With money tight these days and the cost of living rising, it can be tough to find cash for even the little luxuries of a night out at the movies following dinner at perhaps an Italian restaurant. The theatre part alone can easily run more than $25 with two adults and two kids.

You may even say to yourself, “Sure, we could stay home. But if the pizzeria won’t deliver, we get stuck with heated frozen pizza. What a pain!”

But you can afford a fun Friday or Saturday – or another other – night with just a little advanced planning and a tiny bit of shopping. The result can be far better than a soggy-in-the-middle heated frozen pie and a wonder over those awful on-the-shelf pizza kits you can buy.

Take this idea, for example: for the cost of the movie tickets alone, you can buy a decent pizza stone, similar to the kind used in some Italian restaurants to bake pizzas. This stone is designed to be heated ahead of time and then serves as the baking spot for your homemade pizza or a decent quality rising crust frozen pizza (once you’ve had the latter prepared on a pizza stone, you will never return to a cookie sheet).

Then, for far less than the cost of feeding four at a pizzeria, you can purchase all the ingredients you want to make custom pizzas, at home, either with ingredients left over for another night or used to top additional pies that night. The latter works great with kids who get to choose their own toppings. Also, you can experiment with toppings you rarely have but want to try. I highly recommend the langostino (lobster meat) and bacon and/or black olive and the black olive, roasted red pepper, and red onion pizza is a vegan wonder. Experiment with different cheeses as well, which can modify both the texture and taste of the resulting pizza.

Unless you’re an experienced and dependable dough maker, save yourself time and effort by purchasing prepared pizza doughs. You can find these in the freezer case. Many stores make and sell their own pizzas and most of these make extra crust dough to sell in one pizza sizes, often for $1 or less.

Some also sell tomato sauce specially for pizzas plus jars of pizza sauce, although you can also press certain marinaras and other spaghetti sauces into service for your meal. A thicker sauce works best, but you can slowly cook a wetter marinara until it thickens. And, of course, the more industrious can make their own sauce, or create one from a can of diced tomatoes – perhaps with one Italian seasonings already added – that you can simmer into a thicker sauce and customize as you want.

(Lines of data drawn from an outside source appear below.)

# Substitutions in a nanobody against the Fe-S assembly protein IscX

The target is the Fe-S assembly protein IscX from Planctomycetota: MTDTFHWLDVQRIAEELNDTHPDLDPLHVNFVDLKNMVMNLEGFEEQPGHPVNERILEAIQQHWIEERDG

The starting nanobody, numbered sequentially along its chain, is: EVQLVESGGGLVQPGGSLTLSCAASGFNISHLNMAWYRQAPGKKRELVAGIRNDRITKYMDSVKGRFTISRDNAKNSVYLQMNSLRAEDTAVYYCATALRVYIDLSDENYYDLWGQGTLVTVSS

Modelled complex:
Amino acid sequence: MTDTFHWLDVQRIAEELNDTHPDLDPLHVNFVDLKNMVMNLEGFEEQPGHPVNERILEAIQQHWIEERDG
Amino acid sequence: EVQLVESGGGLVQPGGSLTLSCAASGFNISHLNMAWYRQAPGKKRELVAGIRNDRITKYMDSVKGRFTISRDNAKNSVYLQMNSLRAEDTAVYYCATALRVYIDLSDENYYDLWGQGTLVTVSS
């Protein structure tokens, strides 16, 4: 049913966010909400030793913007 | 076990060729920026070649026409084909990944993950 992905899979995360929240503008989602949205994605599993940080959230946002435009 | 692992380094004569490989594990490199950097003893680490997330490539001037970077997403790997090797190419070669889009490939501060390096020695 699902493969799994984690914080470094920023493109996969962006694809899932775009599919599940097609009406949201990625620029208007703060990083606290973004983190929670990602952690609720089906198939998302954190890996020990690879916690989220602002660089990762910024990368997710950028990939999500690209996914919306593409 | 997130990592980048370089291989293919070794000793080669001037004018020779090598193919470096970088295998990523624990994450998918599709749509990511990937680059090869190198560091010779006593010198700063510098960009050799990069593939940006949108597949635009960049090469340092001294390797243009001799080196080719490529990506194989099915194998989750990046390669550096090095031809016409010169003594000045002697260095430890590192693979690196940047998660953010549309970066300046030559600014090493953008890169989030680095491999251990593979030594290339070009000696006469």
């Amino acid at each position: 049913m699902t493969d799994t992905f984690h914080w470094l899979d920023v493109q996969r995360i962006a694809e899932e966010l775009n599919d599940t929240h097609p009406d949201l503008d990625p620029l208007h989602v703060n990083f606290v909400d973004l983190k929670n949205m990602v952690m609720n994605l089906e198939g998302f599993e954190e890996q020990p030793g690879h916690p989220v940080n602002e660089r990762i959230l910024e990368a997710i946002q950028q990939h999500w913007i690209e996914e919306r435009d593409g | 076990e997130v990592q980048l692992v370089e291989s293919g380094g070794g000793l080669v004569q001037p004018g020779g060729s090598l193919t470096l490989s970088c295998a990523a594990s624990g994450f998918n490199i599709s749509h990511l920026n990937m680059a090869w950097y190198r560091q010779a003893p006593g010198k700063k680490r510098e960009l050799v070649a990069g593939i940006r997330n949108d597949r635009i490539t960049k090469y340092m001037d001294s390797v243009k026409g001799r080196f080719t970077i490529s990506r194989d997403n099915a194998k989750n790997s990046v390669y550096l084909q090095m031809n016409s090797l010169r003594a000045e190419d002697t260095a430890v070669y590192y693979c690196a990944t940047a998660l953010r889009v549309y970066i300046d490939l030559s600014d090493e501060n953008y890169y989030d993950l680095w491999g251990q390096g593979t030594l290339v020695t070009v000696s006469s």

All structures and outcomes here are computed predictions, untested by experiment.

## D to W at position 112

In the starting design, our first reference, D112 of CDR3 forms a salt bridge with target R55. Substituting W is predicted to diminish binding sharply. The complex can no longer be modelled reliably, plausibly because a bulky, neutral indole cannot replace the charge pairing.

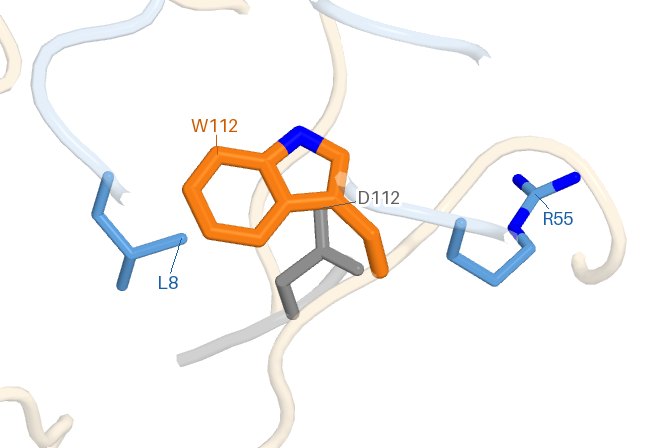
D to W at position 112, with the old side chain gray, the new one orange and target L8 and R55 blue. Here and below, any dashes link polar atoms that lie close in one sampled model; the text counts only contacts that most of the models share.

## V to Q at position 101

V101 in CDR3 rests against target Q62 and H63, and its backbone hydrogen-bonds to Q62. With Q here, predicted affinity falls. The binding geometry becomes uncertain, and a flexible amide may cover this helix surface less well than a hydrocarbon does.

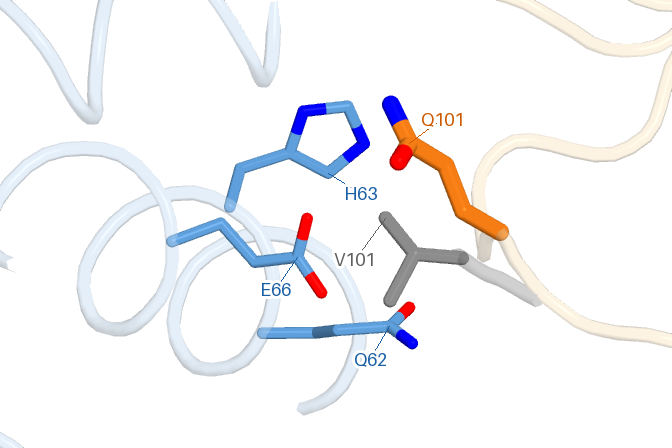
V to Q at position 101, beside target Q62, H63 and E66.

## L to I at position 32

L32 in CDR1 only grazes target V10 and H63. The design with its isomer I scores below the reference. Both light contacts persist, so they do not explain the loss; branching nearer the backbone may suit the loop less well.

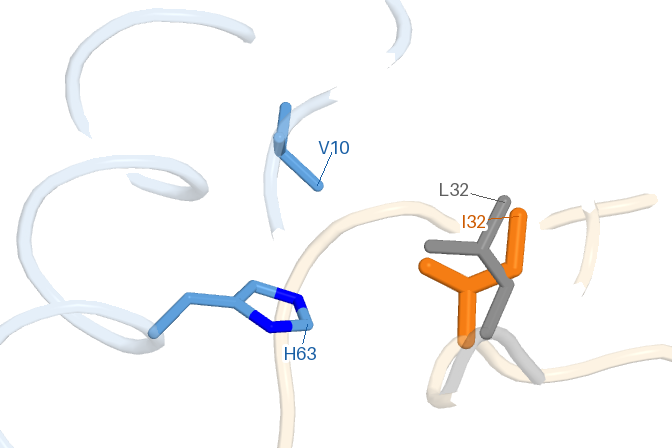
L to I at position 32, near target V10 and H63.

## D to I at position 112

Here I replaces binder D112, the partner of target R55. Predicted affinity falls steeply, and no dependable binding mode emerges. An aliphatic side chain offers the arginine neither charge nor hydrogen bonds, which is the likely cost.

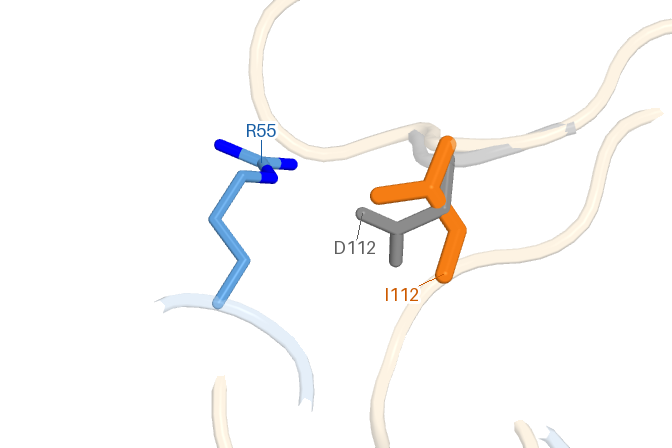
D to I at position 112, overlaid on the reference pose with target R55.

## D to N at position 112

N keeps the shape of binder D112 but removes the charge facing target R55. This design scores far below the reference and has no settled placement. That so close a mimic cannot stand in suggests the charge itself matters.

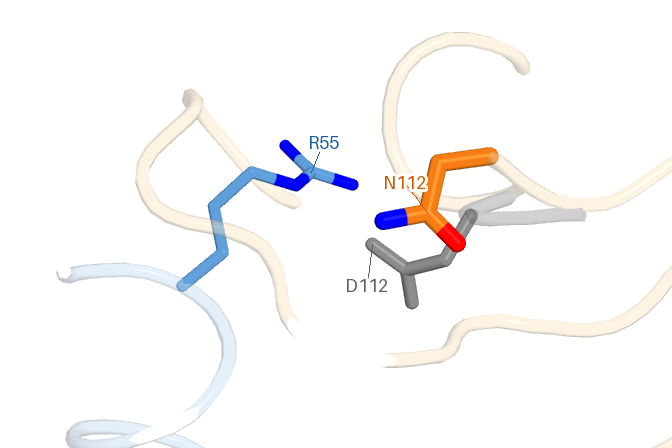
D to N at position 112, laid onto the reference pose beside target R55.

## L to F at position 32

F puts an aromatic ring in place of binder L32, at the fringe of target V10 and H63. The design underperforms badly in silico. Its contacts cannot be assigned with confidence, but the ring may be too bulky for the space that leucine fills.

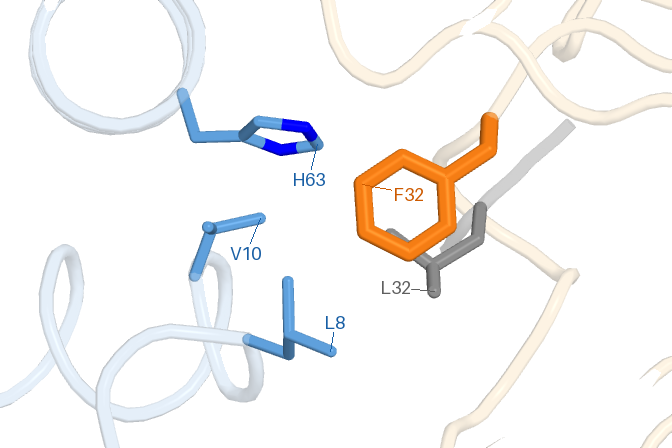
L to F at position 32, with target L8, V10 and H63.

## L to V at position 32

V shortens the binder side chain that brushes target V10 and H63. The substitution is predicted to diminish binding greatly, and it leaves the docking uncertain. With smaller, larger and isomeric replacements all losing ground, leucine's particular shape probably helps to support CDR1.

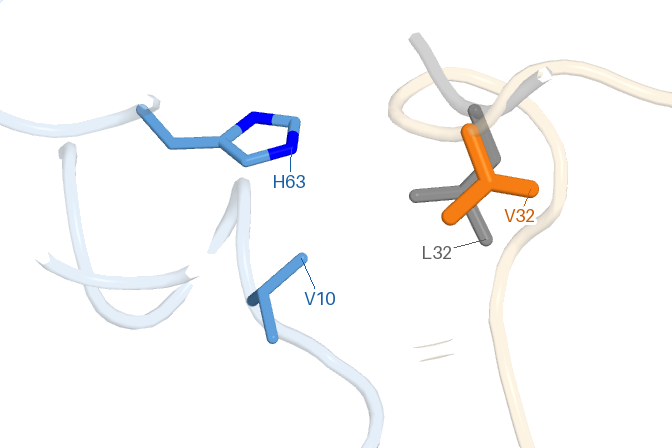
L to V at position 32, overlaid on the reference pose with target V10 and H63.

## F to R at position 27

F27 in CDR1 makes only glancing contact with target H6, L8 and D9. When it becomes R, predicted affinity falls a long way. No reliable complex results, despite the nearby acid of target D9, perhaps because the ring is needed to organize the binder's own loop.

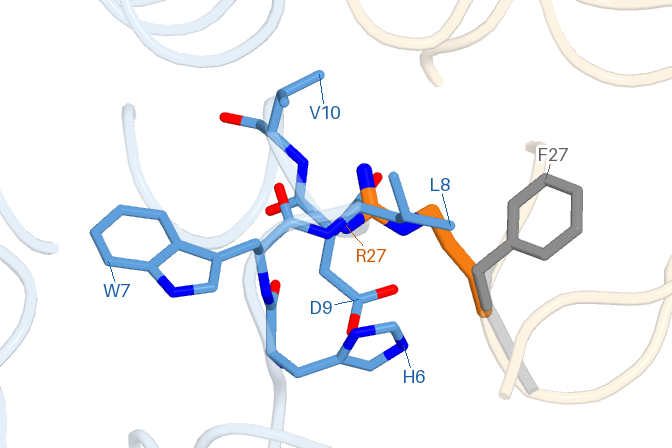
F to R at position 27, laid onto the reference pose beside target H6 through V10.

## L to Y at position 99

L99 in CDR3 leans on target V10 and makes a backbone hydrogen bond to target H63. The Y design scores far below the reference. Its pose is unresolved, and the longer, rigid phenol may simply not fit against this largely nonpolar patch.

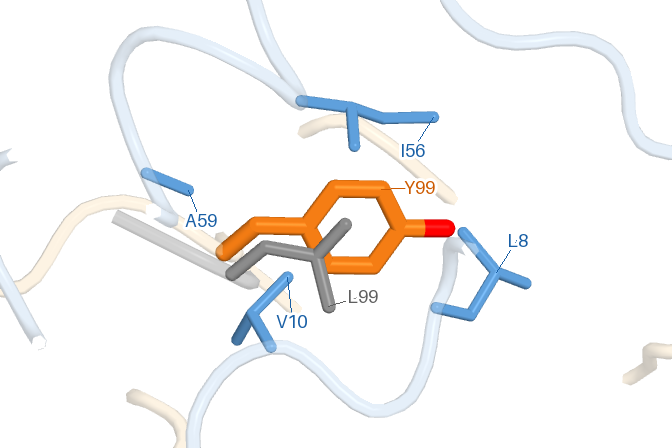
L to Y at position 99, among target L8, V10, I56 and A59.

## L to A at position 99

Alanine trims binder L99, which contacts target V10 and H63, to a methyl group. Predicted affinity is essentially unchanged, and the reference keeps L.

If you decide to make homemade pizza night a regular event, you benefit from having a regular assortment of ingredients on hand so you can mix and match. The idea is a hit for super bowl parties, impromptu weekend get togethers, and even children’s parties with adults supervising the pizza making. All adult parties may want to open a bottle of Chianti or add some good beer to chase down the pizza slices.

Before you make your first pizza, do yourself a favor and buy a package of corn meal. This works better than flour for both covering the pizza stone so the dough does not stick to it as well as for dusting onto the dough before you roll it out with a rolling pin. The corn meal tastes better, too, when a light dusting is left in place for cooking.